Who specifically is asking him to distance himself from Mormonism? We need names here to back up this claim. Someone close to his campaign staff? Fellow former Governors? Joe Lieberman? Sure these offerings are meant in jest, but otherwise this is a standard ploy by politicians, most notably President Bush. "Some people say Muslims aren't decent enough to have democracy. (pregnant pause) And I reject that." You can make up any ill-thought-out claim and stand up and be on record as against it, but it adds zero to the discussion.
"The founders proscribed the establishment of a state religion, but they did not countenance the elimination of religion from the public square. We are a nation "under God" and in God, we do indeed trust."
Atheists and agnostics, please sew a badge on your clothing so that you may more easily be rounded up and removed from society. Polytheistic religious believers should also narrow down their scope of deities to a more uniform 'one' in accord with this new vision of religious tolerance in America. So there shall be no state religion, but you must believe in God since everyone does.

It goes on and on like this.
"Americans acknowledge that liberty is a gift of God, not an indulgence of government."

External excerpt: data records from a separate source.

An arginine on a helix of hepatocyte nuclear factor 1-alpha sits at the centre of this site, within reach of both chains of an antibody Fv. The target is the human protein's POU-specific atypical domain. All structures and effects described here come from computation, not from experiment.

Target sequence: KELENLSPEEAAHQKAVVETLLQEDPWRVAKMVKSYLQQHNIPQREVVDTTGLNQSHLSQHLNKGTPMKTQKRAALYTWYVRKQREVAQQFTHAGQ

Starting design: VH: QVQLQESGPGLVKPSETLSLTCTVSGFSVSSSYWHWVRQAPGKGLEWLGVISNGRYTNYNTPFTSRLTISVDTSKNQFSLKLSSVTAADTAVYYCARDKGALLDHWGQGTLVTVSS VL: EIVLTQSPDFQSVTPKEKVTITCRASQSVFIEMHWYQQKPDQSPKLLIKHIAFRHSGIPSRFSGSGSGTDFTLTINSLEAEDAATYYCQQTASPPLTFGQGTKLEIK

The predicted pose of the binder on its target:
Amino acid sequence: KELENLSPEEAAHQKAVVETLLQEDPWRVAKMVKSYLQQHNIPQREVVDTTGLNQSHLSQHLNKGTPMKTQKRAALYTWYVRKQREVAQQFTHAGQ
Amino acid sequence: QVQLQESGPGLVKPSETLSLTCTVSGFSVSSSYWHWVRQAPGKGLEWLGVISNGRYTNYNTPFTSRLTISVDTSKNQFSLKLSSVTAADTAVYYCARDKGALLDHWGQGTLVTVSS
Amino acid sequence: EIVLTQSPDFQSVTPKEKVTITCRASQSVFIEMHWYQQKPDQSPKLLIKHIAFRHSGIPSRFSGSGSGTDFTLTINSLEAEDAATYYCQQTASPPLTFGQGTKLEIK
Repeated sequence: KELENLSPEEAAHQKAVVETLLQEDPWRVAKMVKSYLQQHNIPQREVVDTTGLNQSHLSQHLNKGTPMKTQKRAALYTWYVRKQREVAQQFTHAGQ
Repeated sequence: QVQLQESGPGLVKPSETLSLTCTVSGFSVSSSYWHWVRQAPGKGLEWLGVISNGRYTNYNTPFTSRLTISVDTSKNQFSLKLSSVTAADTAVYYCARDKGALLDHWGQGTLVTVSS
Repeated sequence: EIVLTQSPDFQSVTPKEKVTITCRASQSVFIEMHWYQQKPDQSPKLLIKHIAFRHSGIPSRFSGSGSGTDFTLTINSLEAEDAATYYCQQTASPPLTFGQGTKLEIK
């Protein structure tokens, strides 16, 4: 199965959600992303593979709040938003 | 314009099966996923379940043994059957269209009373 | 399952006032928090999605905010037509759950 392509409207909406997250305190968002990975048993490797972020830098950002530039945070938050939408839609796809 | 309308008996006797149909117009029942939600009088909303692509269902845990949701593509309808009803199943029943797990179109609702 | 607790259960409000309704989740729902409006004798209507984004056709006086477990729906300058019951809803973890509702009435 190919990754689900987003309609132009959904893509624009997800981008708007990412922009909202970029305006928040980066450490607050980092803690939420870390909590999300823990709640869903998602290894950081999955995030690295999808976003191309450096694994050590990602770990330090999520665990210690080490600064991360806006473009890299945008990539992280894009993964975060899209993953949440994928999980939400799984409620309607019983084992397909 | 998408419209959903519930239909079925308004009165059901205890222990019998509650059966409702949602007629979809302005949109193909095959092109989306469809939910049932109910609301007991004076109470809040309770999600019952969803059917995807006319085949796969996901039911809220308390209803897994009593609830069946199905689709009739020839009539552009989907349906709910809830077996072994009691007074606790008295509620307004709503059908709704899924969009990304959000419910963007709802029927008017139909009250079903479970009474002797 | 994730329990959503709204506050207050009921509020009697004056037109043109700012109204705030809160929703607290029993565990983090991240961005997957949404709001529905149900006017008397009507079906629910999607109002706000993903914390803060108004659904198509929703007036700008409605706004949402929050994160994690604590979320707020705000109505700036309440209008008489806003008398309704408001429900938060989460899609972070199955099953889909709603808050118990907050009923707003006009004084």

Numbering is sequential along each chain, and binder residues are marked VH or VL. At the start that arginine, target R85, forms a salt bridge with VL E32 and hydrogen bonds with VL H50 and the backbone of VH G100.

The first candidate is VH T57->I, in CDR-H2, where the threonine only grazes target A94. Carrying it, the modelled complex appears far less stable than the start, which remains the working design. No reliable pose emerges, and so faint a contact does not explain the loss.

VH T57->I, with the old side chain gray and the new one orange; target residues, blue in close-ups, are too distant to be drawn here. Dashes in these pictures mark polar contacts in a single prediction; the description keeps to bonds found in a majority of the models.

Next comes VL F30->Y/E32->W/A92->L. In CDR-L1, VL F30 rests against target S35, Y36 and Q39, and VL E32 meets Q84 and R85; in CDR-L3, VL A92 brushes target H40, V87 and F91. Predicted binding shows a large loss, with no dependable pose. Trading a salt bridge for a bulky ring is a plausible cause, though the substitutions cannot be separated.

"Any believer in religious freedom, any person who has knelt in prayer to the Almighty, has a friend and ally in me."
Ending on this note:
"And in that spirit, let us give thanks to the divine "author of liberty." And together, let us pray that this land may always be blessed, "with freedom's holy light.""
Governor Romney's view of religious freedom is certainly his free right of expression, but let us pray that he never makes it any where near the White House that he may act on those expressions which the First Amendment equitably allows him to hold and espouse.